2. The sales dashboard

The rep's control center, so they never open the CRM. Tabs: Today (upcoming calls with pre-built prep briefs, qualification scores, top tasks), pipeline metrics, CRM snapshot (deals by stage), core documents (offer, ICP, objections, process), the tech stack, the running automations, and a monthly report. Built once with Claude, then rebuilt daily by a routine. Hosted either as a Claude artifact (team-only) or deployed to a public URL through Vercel (free) so anyone can view it.

3. The AI automations

Two ways the brain drives work:

  • Skills for repetitive workflows: call prep, client one-pager, lead generation, LinkedIn scraping, outreach, pipeline review, follow-up, proposal generation. Because each skill reads the second brain, a proposal is built from that lead's real history and objections, not generic filler.
  • Routines (event-triggered or scheduled): run call prep when a meeting is booked, draft a follow-up and proposal after a meeting ends. For one-off work, open a chat with the second-brain folder selected so Claude has full context.

How to set it up

The build, bottom to top. Budget a couple of hours.

  1. Connectors. Two types: your existing software, and web scraping for research.
Category Example Why
CRM Attio deal data
Meeting transcription Fireflies call transcripts (start here if you have nothing)
Proposals PandaDoc tracks when proposals are signed
Web scraping Apify scrape the web for lead and company research (the key one)
Lead database Apollo prospecting data
Hosting Vercel serve the dashboard on a live URL

Plus your calendar, email, and chat tools. In Claude Code, a Google Workspace CLI bundles Gmail, Calendar, and Sheets into one connector.

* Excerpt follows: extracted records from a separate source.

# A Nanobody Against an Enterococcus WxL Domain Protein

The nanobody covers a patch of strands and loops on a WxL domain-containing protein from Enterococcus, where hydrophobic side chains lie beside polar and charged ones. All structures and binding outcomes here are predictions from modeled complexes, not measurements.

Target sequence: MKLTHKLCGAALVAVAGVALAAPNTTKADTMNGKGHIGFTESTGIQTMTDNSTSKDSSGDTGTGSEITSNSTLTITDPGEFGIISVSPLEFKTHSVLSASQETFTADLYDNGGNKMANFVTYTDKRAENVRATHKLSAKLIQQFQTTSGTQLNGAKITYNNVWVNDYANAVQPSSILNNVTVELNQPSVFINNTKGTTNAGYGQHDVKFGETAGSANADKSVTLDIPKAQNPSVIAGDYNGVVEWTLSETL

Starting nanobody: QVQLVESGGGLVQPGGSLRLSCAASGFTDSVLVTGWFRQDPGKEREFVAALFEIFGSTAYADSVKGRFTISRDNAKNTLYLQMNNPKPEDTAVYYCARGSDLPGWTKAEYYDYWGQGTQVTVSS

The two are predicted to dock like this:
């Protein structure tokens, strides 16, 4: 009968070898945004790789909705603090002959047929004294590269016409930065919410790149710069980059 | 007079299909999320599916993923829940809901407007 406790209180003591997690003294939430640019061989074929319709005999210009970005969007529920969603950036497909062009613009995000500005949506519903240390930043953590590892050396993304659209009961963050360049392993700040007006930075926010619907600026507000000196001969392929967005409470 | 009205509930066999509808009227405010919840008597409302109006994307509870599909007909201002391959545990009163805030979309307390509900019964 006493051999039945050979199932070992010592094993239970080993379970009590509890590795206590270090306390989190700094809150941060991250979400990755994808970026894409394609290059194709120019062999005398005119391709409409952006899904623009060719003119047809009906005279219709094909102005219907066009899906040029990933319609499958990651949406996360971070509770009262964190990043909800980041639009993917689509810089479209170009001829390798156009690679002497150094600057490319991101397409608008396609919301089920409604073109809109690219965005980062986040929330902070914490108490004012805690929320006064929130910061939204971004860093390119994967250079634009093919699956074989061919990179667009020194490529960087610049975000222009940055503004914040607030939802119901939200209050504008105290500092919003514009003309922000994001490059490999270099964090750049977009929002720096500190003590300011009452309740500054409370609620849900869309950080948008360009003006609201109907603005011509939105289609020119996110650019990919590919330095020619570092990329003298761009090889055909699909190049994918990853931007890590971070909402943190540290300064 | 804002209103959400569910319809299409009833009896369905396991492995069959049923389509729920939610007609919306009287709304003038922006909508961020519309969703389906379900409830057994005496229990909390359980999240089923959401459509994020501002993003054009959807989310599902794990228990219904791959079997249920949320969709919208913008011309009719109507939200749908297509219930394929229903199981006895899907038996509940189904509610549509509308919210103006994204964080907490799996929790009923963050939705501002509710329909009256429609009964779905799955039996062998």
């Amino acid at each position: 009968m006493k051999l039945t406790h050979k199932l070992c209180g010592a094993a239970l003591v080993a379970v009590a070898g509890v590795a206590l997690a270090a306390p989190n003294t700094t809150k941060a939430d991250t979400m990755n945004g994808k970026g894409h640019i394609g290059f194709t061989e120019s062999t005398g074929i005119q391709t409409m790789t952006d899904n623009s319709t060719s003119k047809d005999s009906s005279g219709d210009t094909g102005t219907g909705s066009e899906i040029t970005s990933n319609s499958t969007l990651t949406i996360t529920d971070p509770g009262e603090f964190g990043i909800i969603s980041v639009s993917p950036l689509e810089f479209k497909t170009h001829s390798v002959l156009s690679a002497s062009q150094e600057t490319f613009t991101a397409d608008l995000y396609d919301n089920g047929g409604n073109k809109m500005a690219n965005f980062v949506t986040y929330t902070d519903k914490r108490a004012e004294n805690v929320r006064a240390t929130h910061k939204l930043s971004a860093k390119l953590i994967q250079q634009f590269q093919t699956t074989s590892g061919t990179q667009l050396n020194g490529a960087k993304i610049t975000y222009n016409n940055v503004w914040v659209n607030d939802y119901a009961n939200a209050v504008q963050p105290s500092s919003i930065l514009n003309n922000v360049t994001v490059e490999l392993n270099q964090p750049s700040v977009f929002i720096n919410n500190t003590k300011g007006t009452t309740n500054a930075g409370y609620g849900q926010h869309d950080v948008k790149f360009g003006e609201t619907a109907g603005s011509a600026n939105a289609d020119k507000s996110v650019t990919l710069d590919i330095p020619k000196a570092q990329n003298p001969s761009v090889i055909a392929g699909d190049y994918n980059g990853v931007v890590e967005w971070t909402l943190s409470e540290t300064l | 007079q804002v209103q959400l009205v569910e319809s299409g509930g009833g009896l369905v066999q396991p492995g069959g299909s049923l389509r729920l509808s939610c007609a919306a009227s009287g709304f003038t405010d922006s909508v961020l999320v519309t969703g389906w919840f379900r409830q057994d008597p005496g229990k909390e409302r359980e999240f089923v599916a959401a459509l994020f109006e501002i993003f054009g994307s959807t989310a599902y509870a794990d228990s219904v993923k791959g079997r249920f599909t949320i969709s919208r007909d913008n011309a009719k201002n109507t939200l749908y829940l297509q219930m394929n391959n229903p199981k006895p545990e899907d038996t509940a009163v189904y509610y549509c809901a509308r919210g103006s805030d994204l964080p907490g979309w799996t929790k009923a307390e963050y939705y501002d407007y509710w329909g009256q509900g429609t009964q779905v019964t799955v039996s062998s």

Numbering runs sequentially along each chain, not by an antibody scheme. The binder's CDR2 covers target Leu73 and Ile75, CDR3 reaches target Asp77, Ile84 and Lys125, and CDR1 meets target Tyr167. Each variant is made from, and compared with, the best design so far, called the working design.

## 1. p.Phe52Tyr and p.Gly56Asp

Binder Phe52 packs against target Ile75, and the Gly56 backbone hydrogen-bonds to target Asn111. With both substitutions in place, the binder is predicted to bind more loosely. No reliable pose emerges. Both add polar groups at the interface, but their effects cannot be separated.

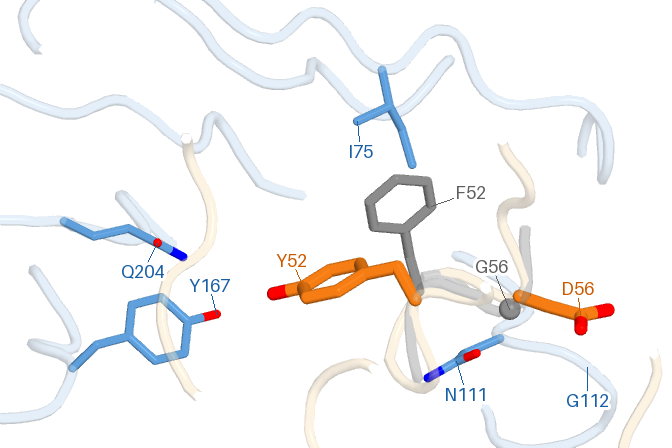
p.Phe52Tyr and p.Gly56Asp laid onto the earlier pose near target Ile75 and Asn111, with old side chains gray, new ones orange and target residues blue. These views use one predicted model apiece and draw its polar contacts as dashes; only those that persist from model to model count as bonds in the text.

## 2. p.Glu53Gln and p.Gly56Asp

  1. Create the second-brain folder with the subfolders above. It can be a subfolder of an existing company second brain.
  2. Write the permanent context docs first (ICP, offer, positioning, about-you). These move the needle most. Have Claude interview you to draft them.
  3. Add a CLAUDE.md at the root as the routing map (what lives where, plus rules), and one in each subfolder. Claude reads it first to know where to pull and save context.
  4. Set up daily routines. Scheduled tasks run only when the desktop app is open; Claude Code routines run in the cloud regardless. Three core ones:
    • Morning routine - pulls the last 24h of calendar, email, and calls; preps today's calls; reconciles; logs.
    • CRM sync - checks proposal status, cleans deal fields, freezes won/lost, flags cold deals, snapshots metrics.
    • Call scoring (optional) - grades call transcripts for coaching.
    • Later: monthly report, quarterly report, campaign metrics.
  5. Build the dashboard in Claude Code with the folder selected ("build a dashboard on this data"), deploy it via Vercel, save the HTML into the brain, and add a routine to rebuild and redeploy it daily.

Key takeaways

  • Intelligence first, automation second. Skills without a fed context layer produce generic output. The second brain is the unlock, and it is the step most people skip.
  • The second brain is just Markdown in folders. No special tooling. Obsidian only visualizes it.
  • CLAUDE.md is the routing table. Root plus per-subfolder maps are what let Claude navigate and update the brain reliably.
  • Routines keep it alive. Cloud routines (always-on) beat desktop scheduled tasks for a system that must update daily.
  • Context compounds, so start now. A few docs today become hundreds of compounding intelligence files in months.

Why it matters for me

This is the exact system I am building, so it is a useful reference architecture. The transferable parts: an intelligence layer that feeds every skill, a CLAUDE.md routing map, daily routines that reconcile software data, and a dashboard that replaces living in the CRM. The main divergence: Ben's second brain is Markdown in Obsidian, while mine already uses SQLite as the source of truth (btob.db, linkedin.db, pipeline data) with Markdown for the KB. So my "second brain" is a hybrid, structured data in SQLite plus prose context in the KB, and my connectors are Salesforce and Outlook rather than Attio and Fireflies. The architecture holds; the storage layer is mine to adapt. LinkedIn data stays local (never scraped), so Apify-style research runs on other sources.